Der rasante Ehrentanz des Prinzenpaares mit Gefolge riss die Fastnachtsgecken von den Stühlen. Foto: FF

Heimbach-Weis. Alljährlich wechselt in der Fastnachtshochburg die Prinzenkette zwischen Blau-Weiß und Rot-Weiß. Der ruute Prinz Michael II. (Scholl) überreichte die Insignien der närrischen Macht an Prinz Marco I. (Kappelmaier). „Da gibt es nichts zu nörgeln. Es war uns eine Ehre und ein Vergnügen“, bedankten sich Scholli und Elli aus der Linnegass zu Tränen gerührt. Bei allen Fastnachtsgecken und insbesondere bei den KG`s, die sich in Zeiten zunehmender Auflagen um alles gekümmert hätten. KG Heimbach Präsident Phillip Ley gab den Dank zurück. Das Prinzenpaar zu machen und das Brauchtum fortzusetzen, sei keine Selbstverständlichkeit. Neben Heimbach-Weis gebe es in dieser Session nur ein weiteres Prinzenpaar in Neuwied. Zu Ehren von Prinz Marco I. und ihrer Lieblichkeit Tanja (Baier) hatte die KG Heimbach ein abwechslungsreiches Programm auf die Beine gestellt. Mit annähernd 700 Besuchern war die Festhalle schon seit Wochen ausverkauft. So ist es immer im Dörfje, wenn der proklamierte Prinz ein wertvolles Mitglied der Gemeinschaft ist und einen so bekannten Rufnamen „Kappel“ trägt, der im Ort keines Vor- und Nachnamens bedarf. Marco Kappelmaier ist bekennender Vereinsmeier. Am Kieselborn ließ er im Stile eines Gerd Müllers die SSV-Fans jubeln. Als Solist „Der Prediger“ und im Duo mit „Kutter“ (Bissige Clowns) amüsierte er die Fastnachtsgecken auf der Bühne.

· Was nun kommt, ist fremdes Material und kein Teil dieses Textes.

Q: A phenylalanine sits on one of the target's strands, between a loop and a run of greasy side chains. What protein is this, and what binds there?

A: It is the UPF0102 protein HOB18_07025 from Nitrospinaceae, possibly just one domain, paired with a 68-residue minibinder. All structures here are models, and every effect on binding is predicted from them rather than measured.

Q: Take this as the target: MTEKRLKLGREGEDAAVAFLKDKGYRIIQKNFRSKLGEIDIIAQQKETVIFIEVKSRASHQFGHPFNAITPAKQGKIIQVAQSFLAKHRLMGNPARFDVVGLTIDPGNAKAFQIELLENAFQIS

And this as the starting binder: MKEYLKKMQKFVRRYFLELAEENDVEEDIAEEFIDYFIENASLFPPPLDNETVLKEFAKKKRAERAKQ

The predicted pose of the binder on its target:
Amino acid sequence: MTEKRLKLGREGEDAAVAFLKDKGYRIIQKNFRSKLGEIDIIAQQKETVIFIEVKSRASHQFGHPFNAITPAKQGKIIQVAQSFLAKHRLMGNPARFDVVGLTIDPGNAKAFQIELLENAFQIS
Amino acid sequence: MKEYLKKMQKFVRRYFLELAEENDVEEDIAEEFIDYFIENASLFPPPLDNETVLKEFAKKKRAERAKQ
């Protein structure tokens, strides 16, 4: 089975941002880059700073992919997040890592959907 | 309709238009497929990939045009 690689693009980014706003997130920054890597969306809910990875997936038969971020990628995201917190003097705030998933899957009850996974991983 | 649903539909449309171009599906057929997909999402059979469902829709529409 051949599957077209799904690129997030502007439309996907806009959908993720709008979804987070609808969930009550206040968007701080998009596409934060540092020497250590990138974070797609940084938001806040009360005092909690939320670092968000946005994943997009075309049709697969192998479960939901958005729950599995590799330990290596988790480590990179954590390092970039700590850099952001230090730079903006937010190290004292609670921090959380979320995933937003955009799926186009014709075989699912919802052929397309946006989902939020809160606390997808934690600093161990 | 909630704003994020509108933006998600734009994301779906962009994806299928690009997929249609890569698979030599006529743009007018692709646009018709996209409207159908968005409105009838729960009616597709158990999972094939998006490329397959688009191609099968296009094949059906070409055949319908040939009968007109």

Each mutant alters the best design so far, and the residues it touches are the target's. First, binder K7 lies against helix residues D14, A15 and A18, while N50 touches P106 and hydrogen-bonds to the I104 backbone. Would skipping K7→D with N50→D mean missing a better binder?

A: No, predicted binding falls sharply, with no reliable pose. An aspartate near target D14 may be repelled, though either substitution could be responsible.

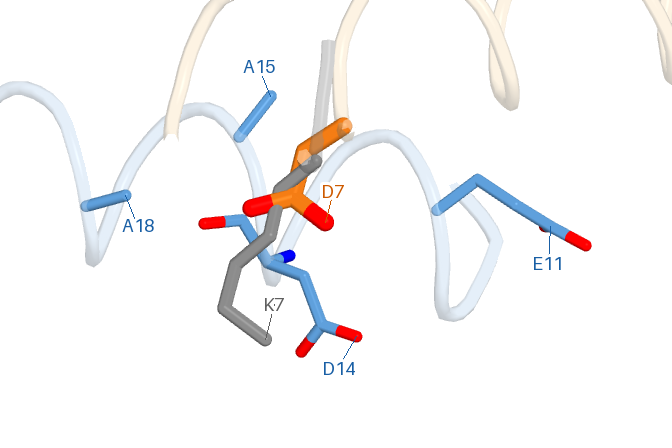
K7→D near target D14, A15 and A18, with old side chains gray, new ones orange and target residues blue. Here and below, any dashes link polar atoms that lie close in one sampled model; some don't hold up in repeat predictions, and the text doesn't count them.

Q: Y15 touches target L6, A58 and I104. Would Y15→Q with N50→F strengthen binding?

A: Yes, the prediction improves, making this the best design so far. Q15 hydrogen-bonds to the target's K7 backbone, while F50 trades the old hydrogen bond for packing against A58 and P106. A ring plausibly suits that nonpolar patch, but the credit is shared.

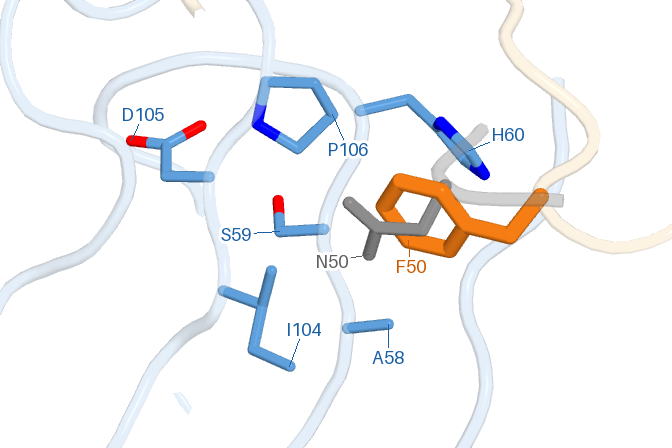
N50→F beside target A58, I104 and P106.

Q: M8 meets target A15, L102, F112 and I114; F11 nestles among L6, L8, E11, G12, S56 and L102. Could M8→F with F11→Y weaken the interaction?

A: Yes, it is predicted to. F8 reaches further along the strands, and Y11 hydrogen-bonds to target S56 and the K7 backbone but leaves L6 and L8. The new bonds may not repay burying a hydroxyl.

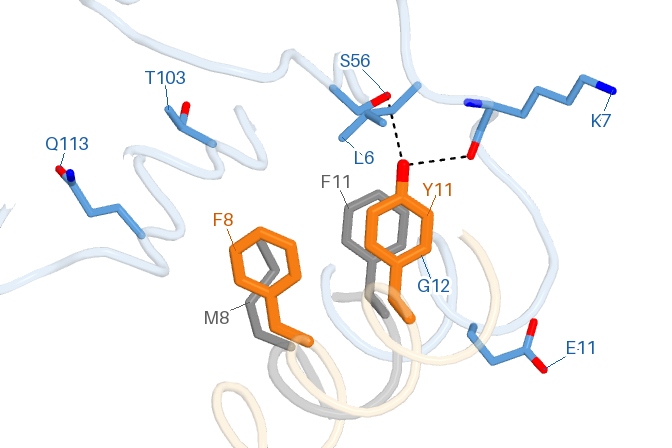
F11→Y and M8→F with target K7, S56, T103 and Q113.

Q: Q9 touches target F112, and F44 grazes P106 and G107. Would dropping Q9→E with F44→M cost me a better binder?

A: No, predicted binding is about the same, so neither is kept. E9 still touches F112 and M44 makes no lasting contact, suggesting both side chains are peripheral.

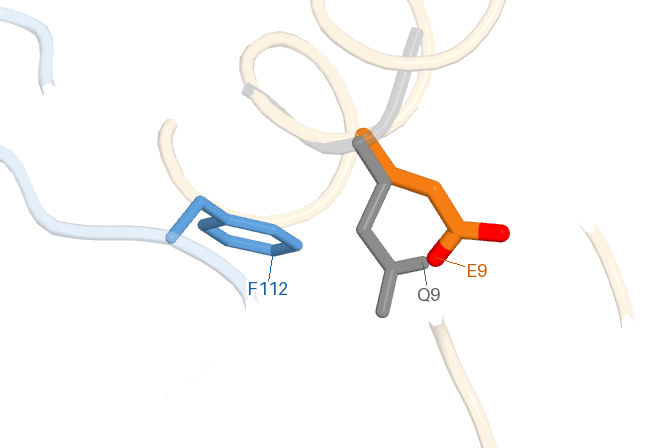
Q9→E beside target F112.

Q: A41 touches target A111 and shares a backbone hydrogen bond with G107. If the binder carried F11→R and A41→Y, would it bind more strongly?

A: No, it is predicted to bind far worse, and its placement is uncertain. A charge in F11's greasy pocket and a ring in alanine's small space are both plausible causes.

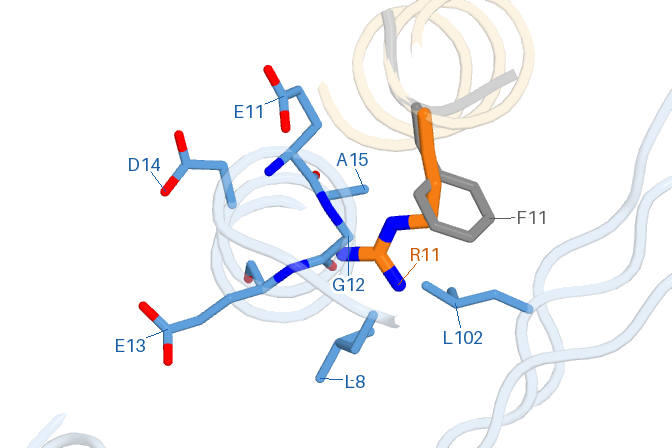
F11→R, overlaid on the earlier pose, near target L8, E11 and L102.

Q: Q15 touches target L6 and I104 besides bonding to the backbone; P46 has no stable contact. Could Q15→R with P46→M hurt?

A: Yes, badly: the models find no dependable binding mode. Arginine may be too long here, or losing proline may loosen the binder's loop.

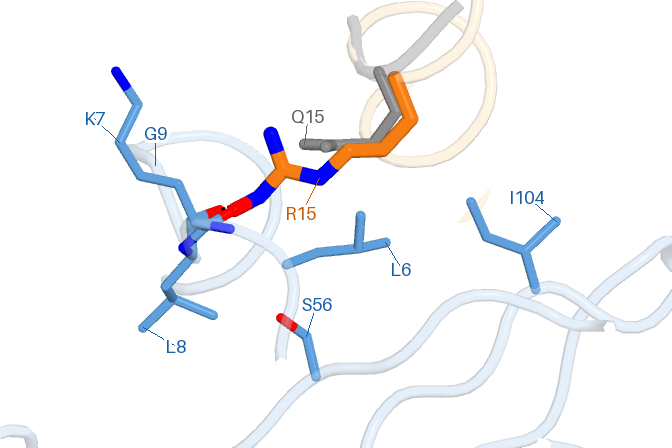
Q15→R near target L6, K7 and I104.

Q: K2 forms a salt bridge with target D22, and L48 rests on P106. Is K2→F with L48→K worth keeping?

Er war Wagenbauer und verstärkte die KG 12 Jahre als Komiteeter, Kassierer und Vize-Präsident. Um politische Belange kümmert er sich als Ratsherr im Stadtrat. Und in der Stunde größter Not löscht Kappel bei der Freiwilligen Feuerwehr sogar Brände. Klar, dass er auch im Ahrtal half und sogar einen Spendenlauf organisierte.

Amt als Energiequelle

Die Frage, woher man nur die Energie für so viele Ehrenämter nimmt, verriet Protokollarius Dominik Brink mit den 3F = Fußball, Fastnacht und Finanzamt. Im Amt sei sogar das Aquarium abgeschafft worden, weil die Fische zu viel Hektik verbreitet hätten. „Vorsicht bei Gesprächen mit fremden Tischnachbarn über Geschäfte“, warnte Prinz Marco I. das Publikum flunkernd. Etliche seiner Kollegen feierten im Saal mit. Zum Amüsement aller tischte der Protokollarius so manchen Fauxpas im Lebenslauf auf, dessen Wahrheitsgehalt das Wegducken des Prinzen bestätigte. In seiner Rede sprach seine Tollität von einem unbeschreiblichen Gefühl, von einem Lebenstraum der in Erfüllung geht und bedankte sich dafür bei seiner Ehefrau und der älteren Schwester Tanja, die eine genauso große Schnüss habe wie er. „38 Jahre zusammen, das können nicht viele Prinzenpaare von sich behaupten“, meinte Prinzessin Tanja. Vor sechs Jahren war sie Obermöhn und versprach ihrem Bruder sich für dessen Unterstützung zu revanchieren. „Das hatte ich seinerzeit aber nicht gedacht“, schmunzelte die Prinzessin. Aber immerhin: Nur die Frauen hätten als Obermöhn und Prinzessin die Gelegenheit, zwei hohe Ämter auszuführen. Eine Welle der Emotion ging durch den Saal, als sich die Geschwister überzeugt zeigten, dass ihre viel zu früh verstorbenen Eltern dem Abend beiwohnen. Und alle in der Halle waren sich einig, die Eltern wären auf diese Kinder sehr stolz gewesen. Das Prinzenpaar wird von einem hoch dekorierten Hofstaat, gleichfalls Kinder- und Jugendfreunde des Prinzen, unterstützt. Neben Protokollarius Dominik Brink mit Hofdame Ina sind das Schatzmeister Rico Nink mit Hofdame Jenny, Mundschenk Stefan Noss mit Hofdame Angela und Hofnarr Sebastian Hahn.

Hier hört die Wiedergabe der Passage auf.